[Task inputs]

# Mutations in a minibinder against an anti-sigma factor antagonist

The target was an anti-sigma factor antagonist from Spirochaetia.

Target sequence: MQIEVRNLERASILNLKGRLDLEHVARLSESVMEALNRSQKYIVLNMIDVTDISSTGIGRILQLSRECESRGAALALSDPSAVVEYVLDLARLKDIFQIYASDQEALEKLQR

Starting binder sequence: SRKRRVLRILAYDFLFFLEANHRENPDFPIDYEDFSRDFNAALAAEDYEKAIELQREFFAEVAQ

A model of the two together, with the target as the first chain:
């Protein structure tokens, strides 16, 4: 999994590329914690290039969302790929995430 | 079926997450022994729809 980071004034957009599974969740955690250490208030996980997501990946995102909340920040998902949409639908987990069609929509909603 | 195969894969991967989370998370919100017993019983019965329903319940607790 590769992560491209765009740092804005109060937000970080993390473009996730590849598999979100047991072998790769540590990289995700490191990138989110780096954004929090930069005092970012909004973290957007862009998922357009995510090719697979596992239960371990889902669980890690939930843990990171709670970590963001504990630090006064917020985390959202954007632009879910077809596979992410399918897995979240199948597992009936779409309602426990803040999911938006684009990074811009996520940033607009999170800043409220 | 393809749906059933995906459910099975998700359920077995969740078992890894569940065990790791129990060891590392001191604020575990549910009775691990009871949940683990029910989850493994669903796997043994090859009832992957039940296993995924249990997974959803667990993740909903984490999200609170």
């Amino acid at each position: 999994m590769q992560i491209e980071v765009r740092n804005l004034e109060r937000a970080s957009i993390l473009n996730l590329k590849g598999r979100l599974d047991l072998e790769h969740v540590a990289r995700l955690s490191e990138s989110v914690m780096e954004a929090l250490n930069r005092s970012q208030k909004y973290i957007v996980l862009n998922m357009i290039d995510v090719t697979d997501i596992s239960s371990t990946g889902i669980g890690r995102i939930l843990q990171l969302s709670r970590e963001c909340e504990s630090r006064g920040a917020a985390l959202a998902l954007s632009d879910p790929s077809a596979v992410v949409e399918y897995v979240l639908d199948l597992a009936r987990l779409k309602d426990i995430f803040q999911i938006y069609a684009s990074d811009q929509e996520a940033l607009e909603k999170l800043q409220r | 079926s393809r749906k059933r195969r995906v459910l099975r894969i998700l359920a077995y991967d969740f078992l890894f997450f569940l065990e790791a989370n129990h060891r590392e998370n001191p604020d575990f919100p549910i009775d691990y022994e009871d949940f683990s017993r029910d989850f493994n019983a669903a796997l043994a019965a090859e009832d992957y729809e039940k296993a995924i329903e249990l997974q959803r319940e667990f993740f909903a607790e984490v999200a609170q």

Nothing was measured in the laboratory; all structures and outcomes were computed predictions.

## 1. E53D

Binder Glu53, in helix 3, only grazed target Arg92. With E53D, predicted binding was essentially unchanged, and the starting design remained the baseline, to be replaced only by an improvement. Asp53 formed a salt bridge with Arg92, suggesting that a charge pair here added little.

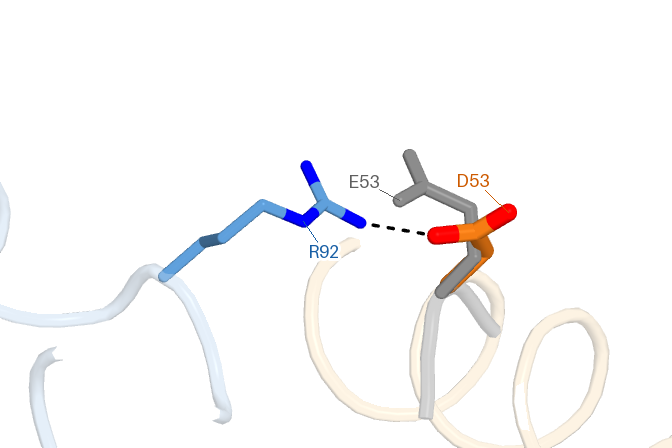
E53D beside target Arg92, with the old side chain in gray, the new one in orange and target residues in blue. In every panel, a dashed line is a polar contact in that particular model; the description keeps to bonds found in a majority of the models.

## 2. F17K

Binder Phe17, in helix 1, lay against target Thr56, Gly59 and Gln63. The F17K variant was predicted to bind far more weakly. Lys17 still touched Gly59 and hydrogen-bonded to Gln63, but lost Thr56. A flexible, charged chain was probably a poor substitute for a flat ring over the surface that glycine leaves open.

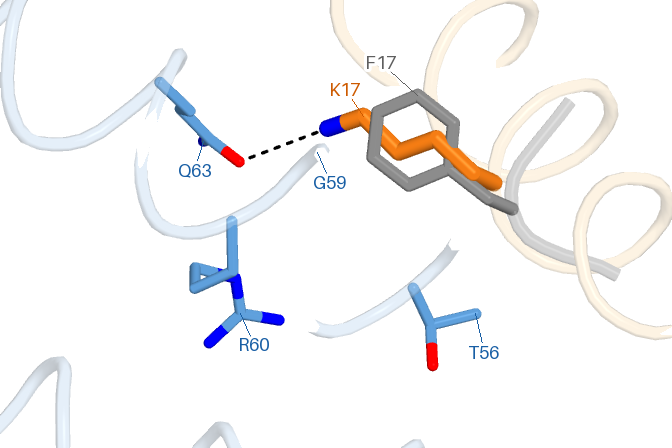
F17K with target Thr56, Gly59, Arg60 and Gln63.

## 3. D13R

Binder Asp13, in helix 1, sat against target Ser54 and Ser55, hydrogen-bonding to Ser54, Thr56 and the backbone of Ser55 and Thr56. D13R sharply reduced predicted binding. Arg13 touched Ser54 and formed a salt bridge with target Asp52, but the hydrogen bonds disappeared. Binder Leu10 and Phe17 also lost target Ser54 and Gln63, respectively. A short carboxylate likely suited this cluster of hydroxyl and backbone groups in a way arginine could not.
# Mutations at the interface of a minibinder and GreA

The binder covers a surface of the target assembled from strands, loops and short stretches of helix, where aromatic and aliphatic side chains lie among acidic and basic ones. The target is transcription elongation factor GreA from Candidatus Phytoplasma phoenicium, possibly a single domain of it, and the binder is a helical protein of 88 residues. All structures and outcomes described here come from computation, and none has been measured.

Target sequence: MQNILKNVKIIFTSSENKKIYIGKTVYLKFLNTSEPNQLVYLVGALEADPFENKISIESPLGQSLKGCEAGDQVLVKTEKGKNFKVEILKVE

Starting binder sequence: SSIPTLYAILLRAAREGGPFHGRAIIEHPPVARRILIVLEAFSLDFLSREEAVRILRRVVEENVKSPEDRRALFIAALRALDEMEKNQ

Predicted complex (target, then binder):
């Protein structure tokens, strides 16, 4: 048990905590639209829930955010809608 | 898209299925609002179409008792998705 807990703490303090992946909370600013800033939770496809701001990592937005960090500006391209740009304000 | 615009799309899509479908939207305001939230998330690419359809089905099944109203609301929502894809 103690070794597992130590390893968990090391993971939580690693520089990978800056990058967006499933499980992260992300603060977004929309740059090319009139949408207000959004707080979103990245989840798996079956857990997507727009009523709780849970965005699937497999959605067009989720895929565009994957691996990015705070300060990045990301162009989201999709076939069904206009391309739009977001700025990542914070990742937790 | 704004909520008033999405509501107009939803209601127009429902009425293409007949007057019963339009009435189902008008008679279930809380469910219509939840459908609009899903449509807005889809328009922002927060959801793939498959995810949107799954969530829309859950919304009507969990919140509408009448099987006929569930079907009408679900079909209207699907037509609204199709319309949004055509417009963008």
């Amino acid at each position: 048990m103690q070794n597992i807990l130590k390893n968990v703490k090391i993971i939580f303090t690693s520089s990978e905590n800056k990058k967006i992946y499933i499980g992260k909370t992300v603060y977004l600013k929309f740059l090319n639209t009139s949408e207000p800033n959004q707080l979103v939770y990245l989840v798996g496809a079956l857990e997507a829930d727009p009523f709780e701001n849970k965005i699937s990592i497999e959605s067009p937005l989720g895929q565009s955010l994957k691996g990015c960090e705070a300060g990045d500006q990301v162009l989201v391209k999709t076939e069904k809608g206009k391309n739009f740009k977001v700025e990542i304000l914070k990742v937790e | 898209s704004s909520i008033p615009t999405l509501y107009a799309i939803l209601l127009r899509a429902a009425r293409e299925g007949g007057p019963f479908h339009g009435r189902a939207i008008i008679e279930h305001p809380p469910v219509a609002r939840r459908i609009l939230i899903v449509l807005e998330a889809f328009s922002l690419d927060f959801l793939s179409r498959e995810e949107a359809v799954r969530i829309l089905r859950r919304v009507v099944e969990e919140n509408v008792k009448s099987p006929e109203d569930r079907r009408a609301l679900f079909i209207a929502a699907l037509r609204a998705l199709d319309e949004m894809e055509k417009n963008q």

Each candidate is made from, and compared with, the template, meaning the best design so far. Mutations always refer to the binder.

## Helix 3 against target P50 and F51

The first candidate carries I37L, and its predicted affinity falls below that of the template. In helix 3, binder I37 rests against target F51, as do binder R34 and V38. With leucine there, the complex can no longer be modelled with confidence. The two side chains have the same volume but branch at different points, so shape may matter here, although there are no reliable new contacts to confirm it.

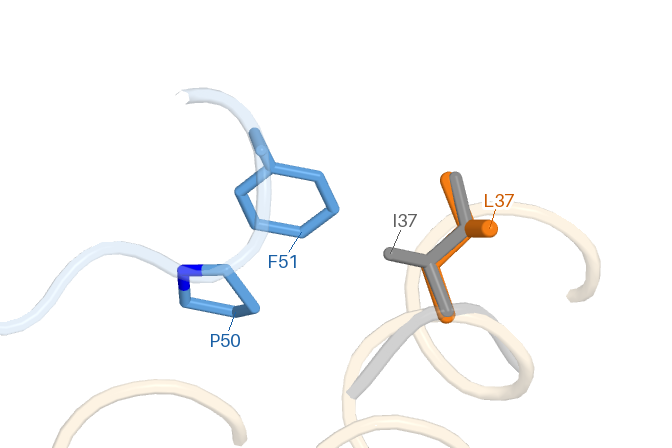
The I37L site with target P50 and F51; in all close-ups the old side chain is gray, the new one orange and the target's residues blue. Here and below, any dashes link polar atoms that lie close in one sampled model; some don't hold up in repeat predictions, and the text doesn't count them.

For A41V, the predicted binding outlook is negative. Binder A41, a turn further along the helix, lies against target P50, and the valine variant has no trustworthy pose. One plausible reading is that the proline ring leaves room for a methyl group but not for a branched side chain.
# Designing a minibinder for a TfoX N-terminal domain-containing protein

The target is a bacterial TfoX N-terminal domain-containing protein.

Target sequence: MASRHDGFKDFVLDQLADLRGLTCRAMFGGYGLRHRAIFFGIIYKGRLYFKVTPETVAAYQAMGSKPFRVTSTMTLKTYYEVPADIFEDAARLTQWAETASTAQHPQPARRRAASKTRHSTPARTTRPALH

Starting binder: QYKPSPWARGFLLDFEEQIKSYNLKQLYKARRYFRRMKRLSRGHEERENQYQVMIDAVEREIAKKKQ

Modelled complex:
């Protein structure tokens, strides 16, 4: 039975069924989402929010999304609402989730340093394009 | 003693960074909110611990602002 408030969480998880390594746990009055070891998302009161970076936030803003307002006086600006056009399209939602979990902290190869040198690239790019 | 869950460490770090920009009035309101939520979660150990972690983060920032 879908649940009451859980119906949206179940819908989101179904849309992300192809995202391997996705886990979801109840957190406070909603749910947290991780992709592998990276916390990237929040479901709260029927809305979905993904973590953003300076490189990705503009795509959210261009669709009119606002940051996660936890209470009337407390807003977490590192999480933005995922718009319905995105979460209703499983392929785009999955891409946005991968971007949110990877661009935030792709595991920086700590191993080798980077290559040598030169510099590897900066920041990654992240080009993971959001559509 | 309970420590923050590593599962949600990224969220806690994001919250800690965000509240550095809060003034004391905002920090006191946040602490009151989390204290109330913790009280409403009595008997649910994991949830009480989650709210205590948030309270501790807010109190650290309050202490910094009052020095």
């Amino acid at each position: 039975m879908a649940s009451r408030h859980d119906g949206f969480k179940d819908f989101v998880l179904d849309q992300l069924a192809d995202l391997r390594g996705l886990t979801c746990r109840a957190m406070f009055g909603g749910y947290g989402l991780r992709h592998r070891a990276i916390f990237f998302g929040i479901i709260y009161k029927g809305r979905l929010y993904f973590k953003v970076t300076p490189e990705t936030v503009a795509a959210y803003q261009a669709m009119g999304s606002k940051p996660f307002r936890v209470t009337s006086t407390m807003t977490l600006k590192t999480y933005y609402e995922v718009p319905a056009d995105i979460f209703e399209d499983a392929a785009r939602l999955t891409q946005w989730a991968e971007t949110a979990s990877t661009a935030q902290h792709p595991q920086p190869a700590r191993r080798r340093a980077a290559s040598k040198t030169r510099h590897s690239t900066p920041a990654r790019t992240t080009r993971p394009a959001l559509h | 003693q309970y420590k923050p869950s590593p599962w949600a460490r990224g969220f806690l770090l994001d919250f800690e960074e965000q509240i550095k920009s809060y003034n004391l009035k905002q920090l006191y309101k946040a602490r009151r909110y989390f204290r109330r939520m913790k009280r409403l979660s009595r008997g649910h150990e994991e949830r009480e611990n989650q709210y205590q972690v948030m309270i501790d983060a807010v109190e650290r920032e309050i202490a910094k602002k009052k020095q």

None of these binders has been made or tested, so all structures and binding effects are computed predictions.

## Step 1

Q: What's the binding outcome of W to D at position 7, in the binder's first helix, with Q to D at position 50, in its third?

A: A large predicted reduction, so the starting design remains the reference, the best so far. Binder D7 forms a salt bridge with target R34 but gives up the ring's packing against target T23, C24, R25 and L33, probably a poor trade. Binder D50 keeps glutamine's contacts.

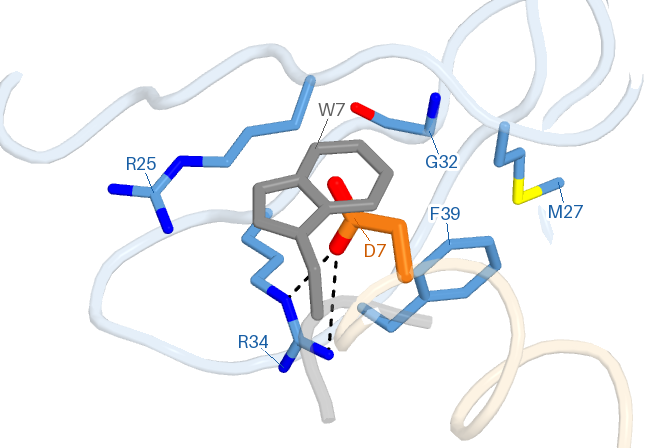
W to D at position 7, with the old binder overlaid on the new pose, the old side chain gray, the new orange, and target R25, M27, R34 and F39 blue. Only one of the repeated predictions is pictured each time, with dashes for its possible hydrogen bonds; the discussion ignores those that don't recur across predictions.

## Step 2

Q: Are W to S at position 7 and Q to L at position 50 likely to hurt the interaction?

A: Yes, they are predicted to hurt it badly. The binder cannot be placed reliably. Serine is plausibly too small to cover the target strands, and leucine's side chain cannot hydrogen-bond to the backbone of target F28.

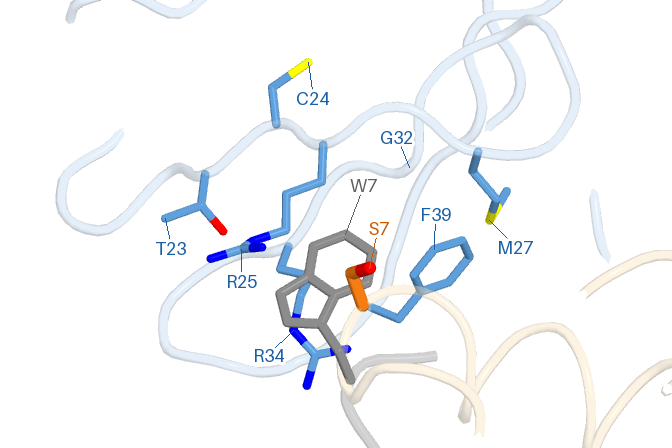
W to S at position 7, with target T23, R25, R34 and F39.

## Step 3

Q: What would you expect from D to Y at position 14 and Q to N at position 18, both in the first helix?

[Work order] Determine how many lines of the entries contain the string "terminal", and reply with nothing but the number.

[Response to the exercise] 2